__EXERCISE GOAL__: Given the entries that follow, write out exactly the lines starting at the one containing "Modeller: All structures" and ending at the one containing "Modeller: Much looser, by", both ends included, and only those.

[MATERIALS PROVIDED Boundary: Start]

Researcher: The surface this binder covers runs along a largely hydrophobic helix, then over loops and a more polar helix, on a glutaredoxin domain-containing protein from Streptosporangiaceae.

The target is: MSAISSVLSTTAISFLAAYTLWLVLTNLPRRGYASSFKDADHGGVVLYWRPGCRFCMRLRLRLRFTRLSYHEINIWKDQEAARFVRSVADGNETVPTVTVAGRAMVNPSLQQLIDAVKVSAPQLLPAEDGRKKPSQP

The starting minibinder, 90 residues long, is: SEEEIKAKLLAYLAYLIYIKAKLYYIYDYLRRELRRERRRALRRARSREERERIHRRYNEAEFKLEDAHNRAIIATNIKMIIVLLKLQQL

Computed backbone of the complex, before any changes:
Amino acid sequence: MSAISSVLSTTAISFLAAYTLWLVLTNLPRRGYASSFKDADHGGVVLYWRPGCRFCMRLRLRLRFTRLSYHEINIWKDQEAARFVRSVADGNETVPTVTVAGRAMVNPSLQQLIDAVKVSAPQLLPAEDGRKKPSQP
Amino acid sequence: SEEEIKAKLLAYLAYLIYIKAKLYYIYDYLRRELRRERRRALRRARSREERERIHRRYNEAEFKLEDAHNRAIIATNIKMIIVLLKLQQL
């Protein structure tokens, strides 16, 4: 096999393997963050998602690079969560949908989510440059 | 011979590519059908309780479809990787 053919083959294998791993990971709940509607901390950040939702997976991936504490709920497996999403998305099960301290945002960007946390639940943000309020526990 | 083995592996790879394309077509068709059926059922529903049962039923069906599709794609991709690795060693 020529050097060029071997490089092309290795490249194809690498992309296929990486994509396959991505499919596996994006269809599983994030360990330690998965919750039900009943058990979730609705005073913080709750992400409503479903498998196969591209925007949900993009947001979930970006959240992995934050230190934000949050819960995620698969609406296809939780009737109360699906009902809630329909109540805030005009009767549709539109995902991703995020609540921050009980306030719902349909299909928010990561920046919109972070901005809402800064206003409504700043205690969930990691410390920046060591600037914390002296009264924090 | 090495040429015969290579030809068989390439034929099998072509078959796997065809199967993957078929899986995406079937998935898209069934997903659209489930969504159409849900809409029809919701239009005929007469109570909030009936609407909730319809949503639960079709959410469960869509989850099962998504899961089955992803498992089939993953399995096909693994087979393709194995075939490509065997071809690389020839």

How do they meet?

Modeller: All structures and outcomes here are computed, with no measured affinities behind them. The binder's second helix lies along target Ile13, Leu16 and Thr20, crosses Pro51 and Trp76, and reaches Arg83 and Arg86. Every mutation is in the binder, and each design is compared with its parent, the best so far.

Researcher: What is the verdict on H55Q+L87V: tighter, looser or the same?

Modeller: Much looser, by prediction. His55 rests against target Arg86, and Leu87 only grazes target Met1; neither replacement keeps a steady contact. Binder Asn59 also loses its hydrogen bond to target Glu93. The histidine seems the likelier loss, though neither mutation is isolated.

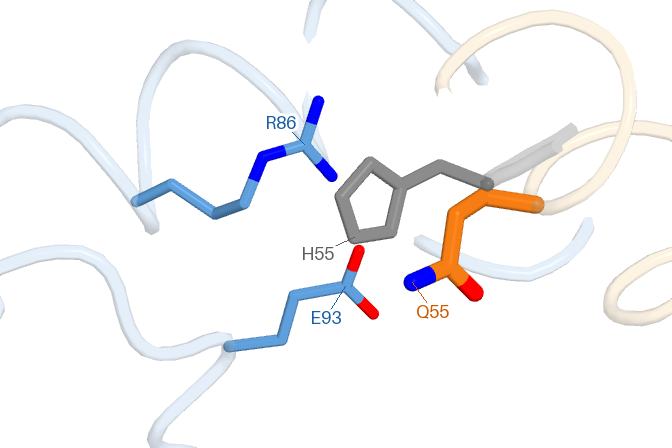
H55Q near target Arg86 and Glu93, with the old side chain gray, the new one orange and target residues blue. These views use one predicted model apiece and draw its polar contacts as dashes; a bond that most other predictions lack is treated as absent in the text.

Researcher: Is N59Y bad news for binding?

[MATERIALS PROVIDED Boundary: End]

__TASK RESULT__:
Modeller: All structures and outcomes here are computed, with no measured affinities behind them. The binder's second helix lies along target Ile13, Leu16 and Thr20, crosses Pro51 and Trp76, and reaches Arg83 and Arg86. Every mutation is in the binder, and each design is compared with its parent, the best so far.

Researcher: What is the verdict on H55Q+L87V: tighter, looser or the same?

Modeller: Much looser, by prediction. His55 rests against target Arg86, and Leu87 only grazes target Met1; neither replacement keeps a steady contact. Binder Asn59 also loses its hydrogen bond to target Glu93. The histidine seems the likelier loss, though neither mutation is isolated.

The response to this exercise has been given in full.